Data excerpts
####################

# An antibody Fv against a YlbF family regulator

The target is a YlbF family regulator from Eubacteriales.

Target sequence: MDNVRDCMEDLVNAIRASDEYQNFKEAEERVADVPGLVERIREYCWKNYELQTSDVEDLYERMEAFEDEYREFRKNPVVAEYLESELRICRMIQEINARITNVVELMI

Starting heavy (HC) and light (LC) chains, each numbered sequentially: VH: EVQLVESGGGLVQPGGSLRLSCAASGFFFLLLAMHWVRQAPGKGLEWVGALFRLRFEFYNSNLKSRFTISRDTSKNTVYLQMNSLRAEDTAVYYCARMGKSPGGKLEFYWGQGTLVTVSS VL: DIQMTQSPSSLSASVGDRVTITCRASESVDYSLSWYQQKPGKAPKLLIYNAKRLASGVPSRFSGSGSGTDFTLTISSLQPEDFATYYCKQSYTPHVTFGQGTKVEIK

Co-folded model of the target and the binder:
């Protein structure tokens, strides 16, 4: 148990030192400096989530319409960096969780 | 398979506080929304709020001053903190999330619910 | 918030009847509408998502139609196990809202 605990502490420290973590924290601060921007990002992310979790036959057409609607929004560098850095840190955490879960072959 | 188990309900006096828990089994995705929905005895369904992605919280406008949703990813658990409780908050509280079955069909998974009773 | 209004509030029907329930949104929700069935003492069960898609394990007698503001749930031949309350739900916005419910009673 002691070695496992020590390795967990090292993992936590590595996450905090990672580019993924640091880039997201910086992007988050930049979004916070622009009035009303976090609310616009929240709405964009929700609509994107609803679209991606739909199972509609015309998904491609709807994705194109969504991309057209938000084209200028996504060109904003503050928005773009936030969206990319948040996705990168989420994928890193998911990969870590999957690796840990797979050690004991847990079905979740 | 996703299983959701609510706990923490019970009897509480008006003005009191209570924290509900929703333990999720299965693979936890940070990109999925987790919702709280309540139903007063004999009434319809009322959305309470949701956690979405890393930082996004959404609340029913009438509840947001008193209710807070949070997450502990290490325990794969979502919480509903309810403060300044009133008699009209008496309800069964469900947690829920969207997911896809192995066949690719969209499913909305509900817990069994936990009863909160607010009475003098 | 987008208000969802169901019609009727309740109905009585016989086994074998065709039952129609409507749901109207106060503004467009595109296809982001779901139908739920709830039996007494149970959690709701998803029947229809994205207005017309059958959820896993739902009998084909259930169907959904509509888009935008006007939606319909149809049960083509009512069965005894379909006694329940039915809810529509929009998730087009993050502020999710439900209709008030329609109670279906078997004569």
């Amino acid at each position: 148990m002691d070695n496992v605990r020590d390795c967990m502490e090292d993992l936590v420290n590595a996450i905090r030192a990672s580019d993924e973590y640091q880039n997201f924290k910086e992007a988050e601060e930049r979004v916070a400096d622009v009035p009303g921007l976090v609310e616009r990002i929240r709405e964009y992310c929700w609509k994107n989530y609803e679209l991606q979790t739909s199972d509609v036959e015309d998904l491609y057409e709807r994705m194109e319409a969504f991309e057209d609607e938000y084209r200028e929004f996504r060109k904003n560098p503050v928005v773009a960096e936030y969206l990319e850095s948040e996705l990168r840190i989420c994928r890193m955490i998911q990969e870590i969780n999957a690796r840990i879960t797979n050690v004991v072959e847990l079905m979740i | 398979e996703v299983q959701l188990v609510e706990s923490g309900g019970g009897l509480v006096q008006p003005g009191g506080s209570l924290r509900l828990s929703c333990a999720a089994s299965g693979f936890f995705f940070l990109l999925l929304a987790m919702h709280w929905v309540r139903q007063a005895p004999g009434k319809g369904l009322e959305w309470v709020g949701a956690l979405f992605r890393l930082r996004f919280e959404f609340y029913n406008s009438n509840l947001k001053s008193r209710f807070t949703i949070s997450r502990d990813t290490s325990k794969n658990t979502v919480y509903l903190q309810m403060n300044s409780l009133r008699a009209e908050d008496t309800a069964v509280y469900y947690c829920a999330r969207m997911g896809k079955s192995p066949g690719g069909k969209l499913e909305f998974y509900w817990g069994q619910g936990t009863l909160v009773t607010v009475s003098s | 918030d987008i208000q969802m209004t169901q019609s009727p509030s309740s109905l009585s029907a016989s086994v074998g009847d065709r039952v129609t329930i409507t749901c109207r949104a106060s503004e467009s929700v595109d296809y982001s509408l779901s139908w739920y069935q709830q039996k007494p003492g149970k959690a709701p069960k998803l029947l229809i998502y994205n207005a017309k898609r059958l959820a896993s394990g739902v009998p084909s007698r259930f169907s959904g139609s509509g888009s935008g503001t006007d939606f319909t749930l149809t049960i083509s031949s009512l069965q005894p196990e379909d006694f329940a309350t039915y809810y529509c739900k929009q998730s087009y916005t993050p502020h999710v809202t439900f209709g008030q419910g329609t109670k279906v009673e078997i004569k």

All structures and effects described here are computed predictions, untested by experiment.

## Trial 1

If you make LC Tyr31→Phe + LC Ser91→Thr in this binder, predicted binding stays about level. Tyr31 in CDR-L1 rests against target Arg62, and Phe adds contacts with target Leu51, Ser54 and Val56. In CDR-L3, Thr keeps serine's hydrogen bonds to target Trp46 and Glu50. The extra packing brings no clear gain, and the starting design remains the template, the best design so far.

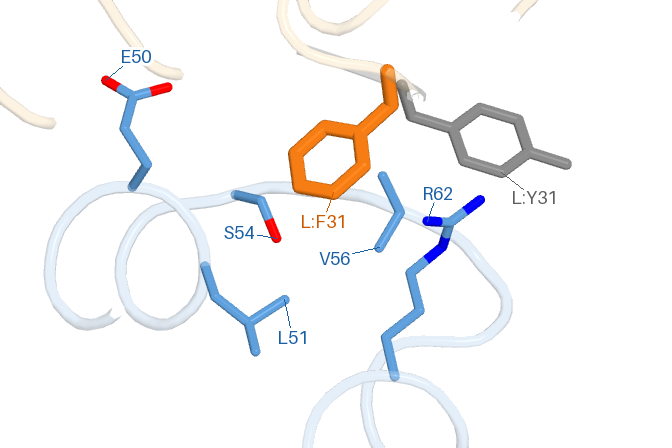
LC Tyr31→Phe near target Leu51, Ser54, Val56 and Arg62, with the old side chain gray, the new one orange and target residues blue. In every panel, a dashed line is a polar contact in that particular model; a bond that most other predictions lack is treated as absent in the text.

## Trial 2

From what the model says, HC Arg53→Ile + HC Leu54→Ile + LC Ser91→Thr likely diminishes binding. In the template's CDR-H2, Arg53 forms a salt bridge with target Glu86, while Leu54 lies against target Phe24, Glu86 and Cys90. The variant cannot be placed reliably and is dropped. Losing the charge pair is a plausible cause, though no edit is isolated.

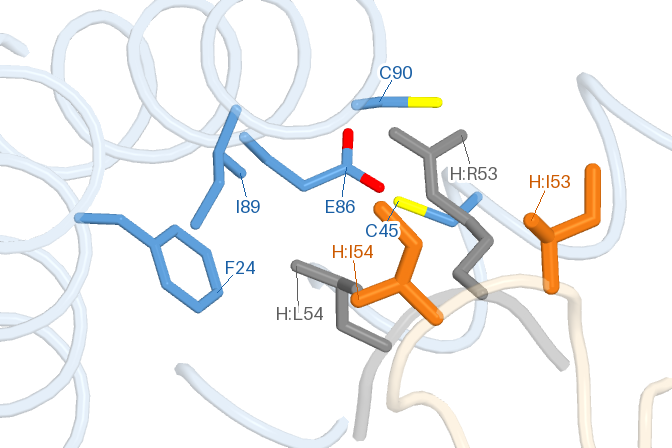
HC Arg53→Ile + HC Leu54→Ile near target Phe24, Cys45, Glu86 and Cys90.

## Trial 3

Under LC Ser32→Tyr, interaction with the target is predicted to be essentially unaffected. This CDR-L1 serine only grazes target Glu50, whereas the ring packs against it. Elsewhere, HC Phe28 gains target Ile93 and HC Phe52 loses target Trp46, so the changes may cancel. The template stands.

####################

BRIEF
Write out every entry exactly. Pictures do not belong in the copy.

SOLUTION TO THE PROBLEM
# An antibody Fv against a YlbF family regulator

The target is a YlbF family regulator from Eubacteriales.

Target sequence: MDNVRDCMEDLVNAIRASDEYQNFKEAEERVADVPGLVERIREYCWKNYELQTSDVEDLYERMEAFEDEYREFRKNPVVAEYLESELRICRMIQEINARITNVVELMI

Starting heavy (HC) and light (LC) chains, each numbered sequentially: VH: EVQLVESGGGLVQPGGSLRLSCAASGFFFLLLAMHWVRQAPGKGLEWVGALFRLRFEFYNSNLKSRFTISRDTSKNTVYLQMNSLRAEDTAVYYCARMGKSPGGKLEFYWGQGTLVTVSS VL: DIQMTQSPSSLSASVGDRVTITCRASESVDYSLSWYQQKPGKAPKLLIYNAKRLASGVPSRFSGSGSGTDFTLTISSLQPEDFATYYCKQSYTPHVTFGQGTKVEIK

Co-folded model of the target and the binder:
């Protein structure tokens, strides 16, 4: 148990030192400096989530319409960096969780 | 398979506080929304709020001053903190999330619910 | 918030009847509408998502139609196990809202 605990502490420290973590924290601060921007990002992310979790036959057409609607929004560098850095840190955490879960072959 | 188990309900006096828990089994995705929905005895369904992605919280406008949703990813658990409780908050509280079955069909998974009773 | 209004509030029907329930949104929700069935003492069960898609394990007698503001749930031949309350739900916005419910009673 002691070695496992020590390795967990090292993992936590590595996450905090990672580019993924640091880039997201910086992007988050930049979004916070622009009035009303976090609310616009929240709405964009929700609509994107609803679209991606739909199972509609015309998904491609709807994705194109969504991309057209938000084209200028996504060109904003503050928005773009936030969206990319948040996705990168989420994928890193998911990969870590999957690796840990797979050690004991847990079905979740 | 996703299983959701609510706990923490019970009897509480008006003005009191209570924290509900929703333990999720299965693979936890940070990109999925987790919702709280309540139903007063004999009434319809009322959305309470949701956690979405890393930082996004959404609340029913009438509840947001008193209710807070949070997450502990290490325990794969979502919480509903309810403060300044009133008699009209008496309800069964469900947690829920969207997911896809192995066949690719969209499913909305509900817990069994936990009863909160607010009475003098 | 987008208000969802169901019609009727309740109905009585016989086994074998065709039952129609409507749901109207106060503004467009595109296809982001779901139908739920709830039996007494149970959690709701998803029947229809994205207005017309059958959820896993739902009998084909259930169907959904509509888009935008006007939606319909149809049960083509009512069965005894379909006694329940039915809810529509929009998730087009993050502020999710439900209709008030329609109670279906078997004569």
């Amino acid at each position: 148990m002691d070695n496992v605990r020590d390795c967990m502490e090292d993992l936590v420290n590595a996450i905090r030192a990672s580019d993924e973590y640091q880039n997201f924290k910086e992007a988050e601060e930049r979004v916070a400096d622009v009035p009303g921007l976090v609310e616009r990002i929240r709405e964009y992310c929700w609509k994107n989530y609803e679209l991606q979790t739909s199972d509609v036959e015309d998904l491609y057409e709807r994705m194109e319409a969504f991309e057209d609607e938000y084209r200028e929004f996504r060109k904003n560098p503050v928005v773009a960096e936030y969206l990319e850095s948040e996705l990168r840190i989420c994928r890193m955490i998911q990969e870590i969780n999957a690796r840990i879960t797979n050690v004991v072959e847990l079905m979740i | 398979e996703v299983q959701l188990v609510e706990s923490g309900g019970g009897l509480v006096q008006p003005g009191g506080s209570l924290r509900l828990s929703c333990a999720a089994s299965g693979f936890f995705f940070l990109l999925l929304a987790m919702h709280w929905v309540r139903q007063a005895p004999g009434k319809g369904l009322e959305w309470v709020g949701a956690l979405f992605r890393l930082r996004f919280e959404f609340y029913n406008s009438n509840l947001k001053s008193r209710f807070t949703i949070s997450r502990d990813t290490s325990k794969n658990t979502v919480y509903l903190q309810m403060n300044s409780l009133r008699a009209e908050d008496t309800a069964v509280y469900y947690c829920a999330r969207m997911g896809k079955s192995p066949g690719g069909k969209l499913e909305f998974y509900w817990g069994q619910g936990t009863l909160v009773t607010v009475s003098s | 918030d987008i208000q969802m209004t169901q019609s009727p509030s309740s109905l009585s029907a016989s086994v074998g009847d065709r039952v129609t329930i409507t749901c109207r949104a106060s503004e467009s929700v595109d296809y982001s509408l779901s139908w739920y069935q709830q039996k007494p003492g149970k959690a709701p069960k998803l029947l229809i998502y994205n207005a017309k898609r059958l959820a896993s394990g739902v009998p084909s007698r259930f169907s959904g139609s509509g888009s935008g503001t006007d939606f319909t749930l149809t049960i083509s031949s009512l069965q005894p196990e379909d006694f329940a309350t039915y809810y529509c739900k929009q998730s087009y916005t993050p502020h999710v809202t439900f209709g008030q419910g329609t109670k279906v009673e078997i004569k």

All structures and effects described here are computed predictions, untested by experiment.

## Trial 1

If you make LC Tyr31→Phe + LC Ser91→Thr in this binder, predicted binding stays about level. Tyr31 in CDR-L1 rests against target Arg62, and Phe adds contacts with target Leu51, Ser54 and Val56. In CDR-L3, Thr keeps serine's hydrogen bonds to target Trp46 and Glu50. The extra packing brings no clear gain, and the starting design remains the template, the best design so far.

LC Tyr31→Phe near target Leu51, Ser54, Val56 and Arg62, with the old side chain gray, the new one orange and target residues blue. In every panel, a dashed line is a polar contact in that particular model; a bond that most other predictions lack is treated as absent in the text.

## Trial 2

From what the model says, HC Arg53→Ile + HC Leu54→Ile + LC Ser91→Thr likely diminishes binding. In the template's CDR-H2, Arg53 forms a salt bridge with target Glu86, while Leu54 lies against target Phe24, Glu86 and Cys90. The variant cannot be placed reliably and is dropped. Losing the charge pair is a plausible cause, though no edit is isolated.

HC Arg53→Ile + HC Leu54→Ile near target Phe24, Cys45, Glu86 and Cys90.

## Trial 3

Under LC Ser32→Tyr, interaction with the target is predicted to be essentially unaffected. This CDR-L1 serine only grazes target Glu50, whereas the ring packs against it. Elsewhere, HC Phe28 gains target Ile93 and HC Phe52 loses target Trp46, so the changes may cancel. The template stands.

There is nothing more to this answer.